My mom also wasn't much for being mad or even disciplining. The worst she would ever do is yell "go to your room" and "you just wait until I tell your father". Which wasn't really a threat since we had our toys, T.V. in the comforts of our own bedrooms as well as it never seemed to reach the ears of our father. Somehow she kept the threat real as we came down the stairs for family diner and during the meal one or two of us would be perfectly behaving and simply hold our breath expecting something but nothing ever rose from her threat other than some direct stares from her at the table. I find it pretty amazing she could hold that authority over us without any true discipline especially with four of us running around.
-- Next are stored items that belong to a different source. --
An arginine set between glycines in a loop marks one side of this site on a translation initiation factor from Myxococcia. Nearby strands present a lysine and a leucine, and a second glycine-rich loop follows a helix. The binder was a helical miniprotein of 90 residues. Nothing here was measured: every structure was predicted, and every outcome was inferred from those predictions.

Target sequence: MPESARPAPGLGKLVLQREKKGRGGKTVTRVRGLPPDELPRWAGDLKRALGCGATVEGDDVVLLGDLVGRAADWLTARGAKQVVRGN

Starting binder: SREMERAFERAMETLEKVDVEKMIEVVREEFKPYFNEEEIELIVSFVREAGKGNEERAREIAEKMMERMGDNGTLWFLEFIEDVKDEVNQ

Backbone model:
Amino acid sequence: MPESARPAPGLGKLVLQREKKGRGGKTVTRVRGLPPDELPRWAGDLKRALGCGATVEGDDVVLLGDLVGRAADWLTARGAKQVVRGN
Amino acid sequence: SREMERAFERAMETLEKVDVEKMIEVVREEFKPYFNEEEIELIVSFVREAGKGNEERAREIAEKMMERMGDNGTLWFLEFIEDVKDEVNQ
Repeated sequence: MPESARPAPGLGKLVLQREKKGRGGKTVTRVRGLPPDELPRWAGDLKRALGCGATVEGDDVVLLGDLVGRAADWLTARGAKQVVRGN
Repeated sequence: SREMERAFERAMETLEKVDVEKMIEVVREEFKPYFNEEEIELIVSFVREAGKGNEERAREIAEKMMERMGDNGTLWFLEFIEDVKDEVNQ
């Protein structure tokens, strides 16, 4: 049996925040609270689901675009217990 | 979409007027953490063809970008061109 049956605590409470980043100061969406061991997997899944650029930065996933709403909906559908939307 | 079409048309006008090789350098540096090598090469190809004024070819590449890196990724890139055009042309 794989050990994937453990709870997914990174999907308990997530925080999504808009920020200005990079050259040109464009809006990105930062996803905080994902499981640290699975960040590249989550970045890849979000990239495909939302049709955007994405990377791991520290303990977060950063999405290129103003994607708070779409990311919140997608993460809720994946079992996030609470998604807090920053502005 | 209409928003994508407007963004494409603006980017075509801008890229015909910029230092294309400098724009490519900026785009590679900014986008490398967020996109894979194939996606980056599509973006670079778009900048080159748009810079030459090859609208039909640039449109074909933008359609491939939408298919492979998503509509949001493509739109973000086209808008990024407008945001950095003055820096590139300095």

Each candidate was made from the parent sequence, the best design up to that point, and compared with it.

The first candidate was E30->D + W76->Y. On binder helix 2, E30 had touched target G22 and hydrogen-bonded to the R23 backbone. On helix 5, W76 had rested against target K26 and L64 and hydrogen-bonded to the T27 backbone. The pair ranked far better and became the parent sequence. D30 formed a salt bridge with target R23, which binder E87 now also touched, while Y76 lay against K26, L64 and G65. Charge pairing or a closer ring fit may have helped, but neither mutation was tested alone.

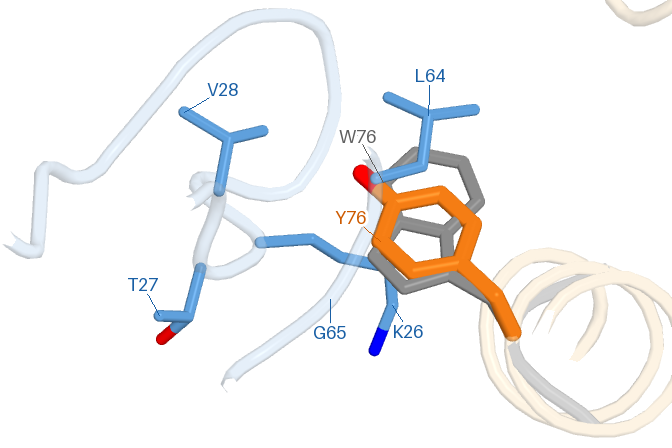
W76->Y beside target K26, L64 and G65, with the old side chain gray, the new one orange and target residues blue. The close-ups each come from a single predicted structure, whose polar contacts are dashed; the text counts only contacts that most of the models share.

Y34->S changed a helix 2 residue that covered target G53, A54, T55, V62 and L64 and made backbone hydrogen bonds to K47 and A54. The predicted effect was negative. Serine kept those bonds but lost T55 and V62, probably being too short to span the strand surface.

Well, I can't say my mom didn't ever get mad or show her temper. The first time I remember was when I was about 13. It was all about mice. Yep, I said mice but what I mean is simply a mouse. Not a particular mouse just anything that resembled a mouse seen in her path. If you dare to keep reading here is a strange memory of the first time I witnessed the anger my mom could actually display. It was a day that I placed my retainer (just got braces off type of retainer) on a napkin on the counter in the kitchen after I had cleaned it. Yep not the brightest thing for me to do but I was hungry and trying to rush to the dinner table. So eating at the table my brother and I hear behind us a shriek of swear words that we couldn't believe she was saying. We turn to see over the counter my mom with a rolled up newspaper slamming the paper onto the counter repeatedly and something jumping two feet up in the air over and over. I was in shock over the fact she was swearing but after her third blow with the newspaper I realized it was my retainer she was attacking. I yelled "Stop Mom" but she wouldn't or simply couldn't hear me. I ran into the kitchen while I was witnessing my retainer bouncing straight up into the air and watching as it oddly landed right back onto the same spot on the counter with every blow she gave it. I reached out and touched her on the shoulder and she suddenly stopped and looked at me for a moment. I said, "Mom, why are you hitting my retainer I just cleaned it". Without a word she calmly threw out the old rolled up newspaper into trash in front of her and then looked at me again and she said "l thought it was a mouse".
I will wrap up by saying that my mom didn't deserve the last few years of poor health and struggles that she went through. We all helped her as best as we knew how but she could of lived another 50 years with us helping her through her struggles and it wouldn't of touched even a quarter of the love or affection or caring or time that she reserved for each of us. I wish she could of stayed longer for us to put in more time with her but I know that she is walking again, surrounded by past loved ones and smiling & laughing again with no more pain or suffering.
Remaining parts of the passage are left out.